I used to not really understand gay people. I thought, and I know this is wrong, that they were just looking for attention. I know that sounds awful, but it’s just how I was. And then I was around enough gay people that I thought, okay, they are cool, but I just don’t want to see them kiss. Again, I know, just awful. But, my daughters told me about a movie called “Love, Simon” about this gay teenager. They started watching and while I had planned to do a few other things I just sat down for a minute to give it a chance. I never moved from my seat again until the end of the movie when the boys kissed and I jumped out of my chair clapping with excitement. I was again changed by my girls…

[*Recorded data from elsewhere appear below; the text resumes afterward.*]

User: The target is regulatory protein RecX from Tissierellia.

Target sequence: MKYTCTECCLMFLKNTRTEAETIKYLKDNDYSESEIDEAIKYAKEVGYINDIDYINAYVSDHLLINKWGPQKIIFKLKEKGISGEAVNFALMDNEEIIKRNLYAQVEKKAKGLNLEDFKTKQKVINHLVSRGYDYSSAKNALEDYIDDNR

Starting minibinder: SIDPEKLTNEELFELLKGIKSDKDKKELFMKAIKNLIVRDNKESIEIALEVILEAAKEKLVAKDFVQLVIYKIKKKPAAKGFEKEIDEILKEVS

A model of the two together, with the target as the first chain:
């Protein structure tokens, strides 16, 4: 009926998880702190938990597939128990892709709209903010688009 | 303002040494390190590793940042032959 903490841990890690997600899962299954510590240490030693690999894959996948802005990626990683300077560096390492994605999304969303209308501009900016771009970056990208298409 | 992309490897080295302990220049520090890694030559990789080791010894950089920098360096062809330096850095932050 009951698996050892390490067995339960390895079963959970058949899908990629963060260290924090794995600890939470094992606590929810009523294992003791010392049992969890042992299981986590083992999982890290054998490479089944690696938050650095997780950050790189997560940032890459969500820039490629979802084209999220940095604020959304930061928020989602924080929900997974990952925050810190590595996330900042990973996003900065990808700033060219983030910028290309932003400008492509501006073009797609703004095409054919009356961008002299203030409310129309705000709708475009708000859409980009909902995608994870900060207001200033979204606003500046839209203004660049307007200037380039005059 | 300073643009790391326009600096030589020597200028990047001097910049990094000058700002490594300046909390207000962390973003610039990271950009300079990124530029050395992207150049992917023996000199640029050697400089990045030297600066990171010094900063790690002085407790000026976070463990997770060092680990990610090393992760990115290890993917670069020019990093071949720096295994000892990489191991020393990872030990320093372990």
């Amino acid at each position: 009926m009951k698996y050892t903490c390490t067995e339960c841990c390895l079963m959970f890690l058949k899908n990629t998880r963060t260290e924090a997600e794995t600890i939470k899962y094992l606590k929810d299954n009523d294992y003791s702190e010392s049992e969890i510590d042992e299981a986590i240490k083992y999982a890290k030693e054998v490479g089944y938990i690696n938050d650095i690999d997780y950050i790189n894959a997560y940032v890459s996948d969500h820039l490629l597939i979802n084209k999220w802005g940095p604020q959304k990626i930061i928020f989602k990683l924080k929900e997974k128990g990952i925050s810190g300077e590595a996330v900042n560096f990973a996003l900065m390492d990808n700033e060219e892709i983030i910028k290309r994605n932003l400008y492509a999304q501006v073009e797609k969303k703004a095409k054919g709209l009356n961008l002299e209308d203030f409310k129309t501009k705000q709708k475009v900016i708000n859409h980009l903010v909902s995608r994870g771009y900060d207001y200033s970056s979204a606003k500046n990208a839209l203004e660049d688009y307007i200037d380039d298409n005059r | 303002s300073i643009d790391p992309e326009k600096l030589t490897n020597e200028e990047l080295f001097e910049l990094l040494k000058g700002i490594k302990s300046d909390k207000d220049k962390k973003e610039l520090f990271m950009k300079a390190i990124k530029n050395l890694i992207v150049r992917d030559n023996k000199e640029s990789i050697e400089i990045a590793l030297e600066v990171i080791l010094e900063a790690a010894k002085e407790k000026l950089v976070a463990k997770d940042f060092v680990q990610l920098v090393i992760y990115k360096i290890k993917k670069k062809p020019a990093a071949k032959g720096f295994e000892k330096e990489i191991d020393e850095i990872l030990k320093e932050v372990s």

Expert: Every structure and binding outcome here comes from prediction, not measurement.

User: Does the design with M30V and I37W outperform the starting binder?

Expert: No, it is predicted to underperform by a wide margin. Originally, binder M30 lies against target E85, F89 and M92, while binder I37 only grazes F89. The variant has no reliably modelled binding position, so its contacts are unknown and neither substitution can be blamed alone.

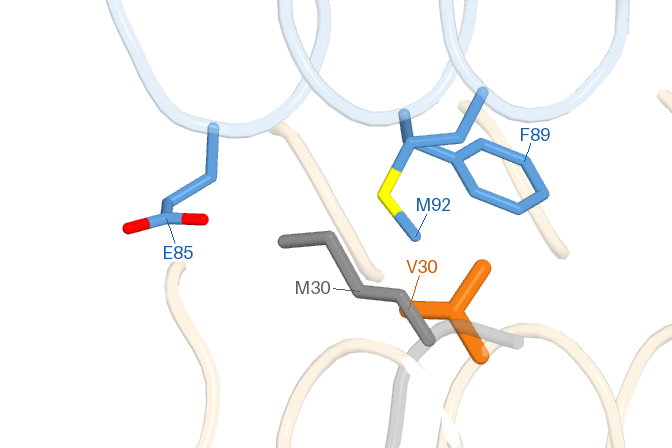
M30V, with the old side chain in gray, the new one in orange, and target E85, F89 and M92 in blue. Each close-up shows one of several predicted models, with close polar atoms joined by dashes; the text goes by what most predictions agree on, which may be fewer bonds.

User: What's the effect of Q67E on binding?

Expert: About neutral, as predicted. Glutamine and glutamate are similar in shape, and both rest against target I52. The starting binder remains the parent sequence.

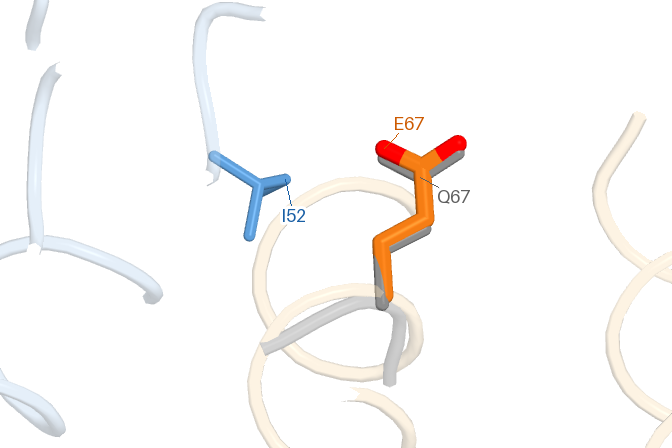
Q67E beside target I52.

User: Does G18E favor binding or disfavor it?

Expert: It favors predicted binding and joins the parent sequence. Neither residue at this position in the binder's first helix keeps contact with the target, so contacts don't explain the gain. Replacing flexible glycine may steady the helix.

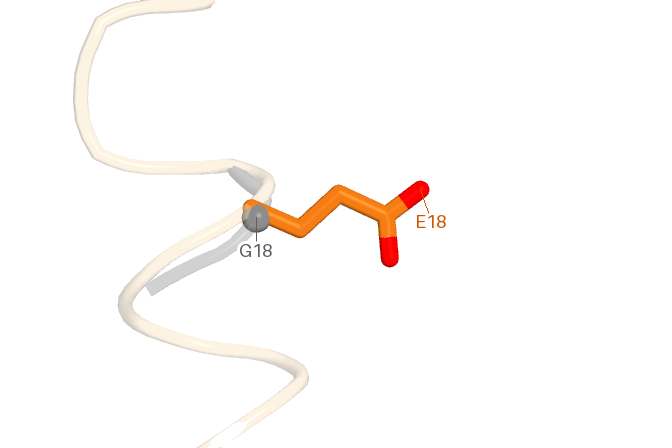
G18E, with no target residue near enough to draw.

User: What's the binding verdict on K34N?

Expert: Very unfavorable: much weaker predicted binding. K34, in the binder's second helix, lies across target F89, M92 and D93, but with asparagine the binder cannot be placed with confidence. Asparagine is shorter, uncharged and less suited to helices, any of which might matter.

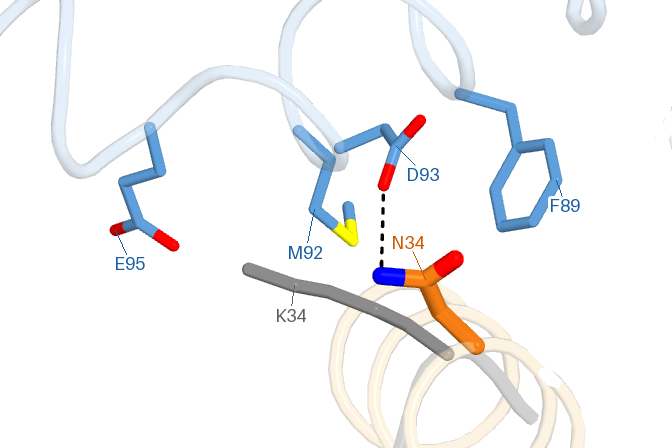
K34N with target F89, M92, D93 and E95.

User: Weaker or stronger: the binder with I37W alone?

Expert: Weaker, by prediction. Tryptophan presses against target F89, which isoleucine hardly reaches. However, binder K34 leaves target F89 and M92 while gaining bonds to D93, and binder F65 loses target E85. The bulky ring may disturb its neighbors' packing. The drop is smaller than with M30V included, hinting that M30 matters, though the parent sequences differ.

See, as I always say, I am lucky. I have people in my life that have changed me. My daughters keep me involved in everything going on in the world. Climate change isn’t real until you have argued with your daughter so much about it and read up on it to try and prove your own points until you realize “holy, shit, she’s right”. Or, cheerleading is boring. I hate it, until my other daughter teaches me about all the little things she has to do in order to be perfect on the stage with her teammates. She taught me to love it.
I used to think of black people as different, less than. I just did. I’m sure there are a million reasons, environment, economics, whatever. But, then my God Daughter came into my life. She changed me…

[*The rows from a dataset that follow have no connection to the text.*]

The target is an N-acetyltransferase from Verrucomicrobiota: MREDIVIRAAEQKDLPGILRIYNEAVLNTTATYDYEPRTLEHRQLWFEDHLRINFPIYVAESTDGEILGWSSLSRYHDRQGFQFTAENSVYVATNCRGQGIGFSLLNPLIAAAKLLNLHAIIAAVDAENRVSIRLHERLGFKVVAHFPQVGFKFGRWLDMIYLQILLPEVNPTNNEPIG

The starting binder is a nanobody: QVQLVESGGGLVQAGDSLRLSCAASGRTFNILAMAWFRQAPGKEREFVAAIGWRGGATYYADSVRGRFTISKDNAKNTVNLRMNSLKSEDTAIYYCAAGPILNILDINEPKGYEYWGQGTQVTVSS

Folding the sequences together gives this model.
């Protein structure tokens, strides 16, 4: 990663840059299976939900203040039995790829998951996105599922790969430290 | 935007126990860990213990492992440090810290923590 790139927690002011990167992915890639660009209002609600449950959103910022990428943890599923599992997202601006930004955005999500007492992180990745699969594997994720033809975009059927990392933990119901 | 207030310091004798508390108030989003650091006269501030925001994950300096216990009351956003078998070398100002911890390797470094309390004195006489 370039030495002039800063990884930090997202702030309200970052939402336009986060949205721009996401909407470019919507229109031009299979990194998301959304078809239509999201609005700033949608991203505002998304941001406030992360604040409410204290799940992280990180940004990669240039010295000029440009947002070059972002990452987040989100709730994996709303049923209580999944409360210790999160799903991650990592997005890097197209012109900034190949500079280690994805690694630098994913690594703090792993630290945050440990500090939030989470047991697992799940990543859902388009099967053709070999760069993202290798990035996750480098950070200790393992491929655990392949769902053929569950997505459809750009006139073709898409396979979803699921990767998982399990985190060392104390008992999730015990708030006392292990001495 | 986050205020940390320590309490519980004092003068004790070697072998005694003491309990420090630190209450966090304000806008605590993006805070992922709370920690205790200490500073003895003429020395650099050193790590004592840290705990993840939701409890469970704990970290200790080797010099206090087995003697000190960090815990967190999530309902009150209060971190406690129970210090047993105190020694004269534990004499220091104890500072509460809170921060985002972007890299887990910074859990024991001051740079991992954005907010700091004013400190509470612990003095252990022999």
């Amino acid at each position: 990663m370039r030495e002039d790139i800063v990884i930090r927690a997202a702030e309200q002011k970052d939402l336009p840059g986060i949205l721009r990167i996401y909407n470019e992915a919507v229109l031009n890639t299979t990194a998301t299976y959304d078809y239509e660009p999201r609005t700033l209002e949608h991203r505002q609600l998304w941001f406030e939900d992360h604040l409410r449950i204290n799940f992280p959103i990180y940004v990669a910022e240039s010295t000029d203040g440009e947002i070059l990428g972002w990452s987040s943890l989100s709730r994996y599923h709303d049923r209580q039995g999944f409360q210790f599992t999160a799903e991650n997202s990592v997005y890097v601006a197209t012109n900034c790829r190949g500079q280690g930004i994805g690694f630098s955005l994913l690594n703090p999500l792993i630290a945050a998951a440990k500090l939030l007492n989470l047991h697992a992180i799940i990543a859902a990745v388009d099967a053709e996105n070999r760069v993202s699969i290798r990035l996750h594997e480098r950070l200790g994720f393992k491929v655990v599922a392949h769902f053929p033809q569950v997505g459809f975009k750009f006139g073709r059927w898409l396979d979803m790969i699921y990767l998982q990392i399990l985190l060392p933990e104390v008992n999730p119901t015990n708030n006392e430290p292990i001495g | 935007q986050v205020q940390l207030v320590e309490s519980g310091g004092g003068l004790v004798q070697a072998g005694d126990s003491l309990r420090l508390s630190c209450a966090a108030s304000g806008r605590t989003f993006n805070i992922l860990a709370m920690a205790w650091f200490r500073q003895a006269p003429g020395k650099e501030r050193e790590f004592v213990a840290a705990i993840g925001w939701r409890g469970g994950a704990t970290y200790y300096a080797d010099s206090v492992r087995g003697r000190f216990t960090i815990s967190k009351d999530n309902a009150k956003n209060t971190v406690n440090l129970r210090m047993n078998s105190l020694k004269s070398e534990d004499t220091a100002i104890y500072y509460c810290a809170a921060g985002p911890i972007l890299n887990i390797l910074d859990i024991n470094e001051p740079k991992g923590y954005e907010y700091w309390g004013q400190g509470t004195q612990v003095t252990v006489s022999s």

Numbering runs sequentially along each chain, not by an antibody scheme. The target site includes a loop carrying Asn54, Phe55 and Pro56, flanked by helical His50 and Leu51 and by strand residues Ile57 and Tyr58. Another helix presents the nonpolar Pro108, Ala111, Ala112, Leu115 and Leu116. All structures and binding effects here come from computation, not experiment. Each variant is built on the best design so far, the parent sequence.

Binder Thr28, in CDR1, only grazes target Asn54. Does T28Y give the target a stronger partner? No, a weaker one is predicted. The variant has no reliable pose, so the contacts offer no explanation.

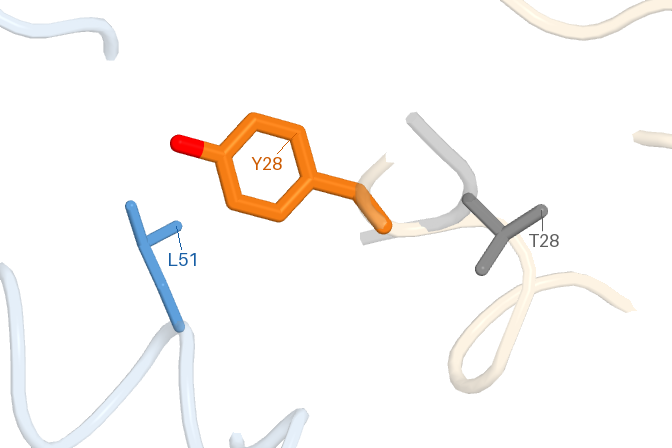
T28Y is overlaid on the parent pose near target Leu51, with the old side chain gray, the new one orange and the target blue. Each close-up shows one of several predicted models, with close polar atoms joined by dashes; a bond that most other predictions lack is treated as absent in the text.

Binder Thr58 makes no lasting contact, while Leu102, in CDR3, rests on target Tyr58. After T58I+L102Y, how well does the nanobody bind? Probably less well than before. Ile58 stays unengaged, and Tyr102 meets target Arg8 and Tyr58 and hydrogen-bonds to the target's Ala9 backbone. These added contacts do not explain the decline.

My little God daughter has taught me so much, just by being born. All these issues about how to act if and when you are pulled over by a cop. I have never even had to think about that with my girls. Cops are their friends, cops are there to help them. I’m not saying anything close to “all cops are bad”…I’m just saying, we have to teach our little half black family member how to act around police, which to me is INSANITY. It’s something I never would have thought about, but now I am forced to see it. So, like what’s happened lots of times in my life, I was taught a lesson and I will change because of it. My eyes were opened by listening with my ears. I watched and listened, because it is important for my little God Daughter. Had it not been for her, I’d be the guy saying “All lives Matter”.
Just because “I used to” be something doesn’t mean I always am. All I know is that once I started listening I changed. I think there is something to be proud of by saying “I used to be” because it means, right now, “I am not that”. It’s important to have your beliefs, but I think it’s more important to listen and surround yourself with people who don’t think the same as you.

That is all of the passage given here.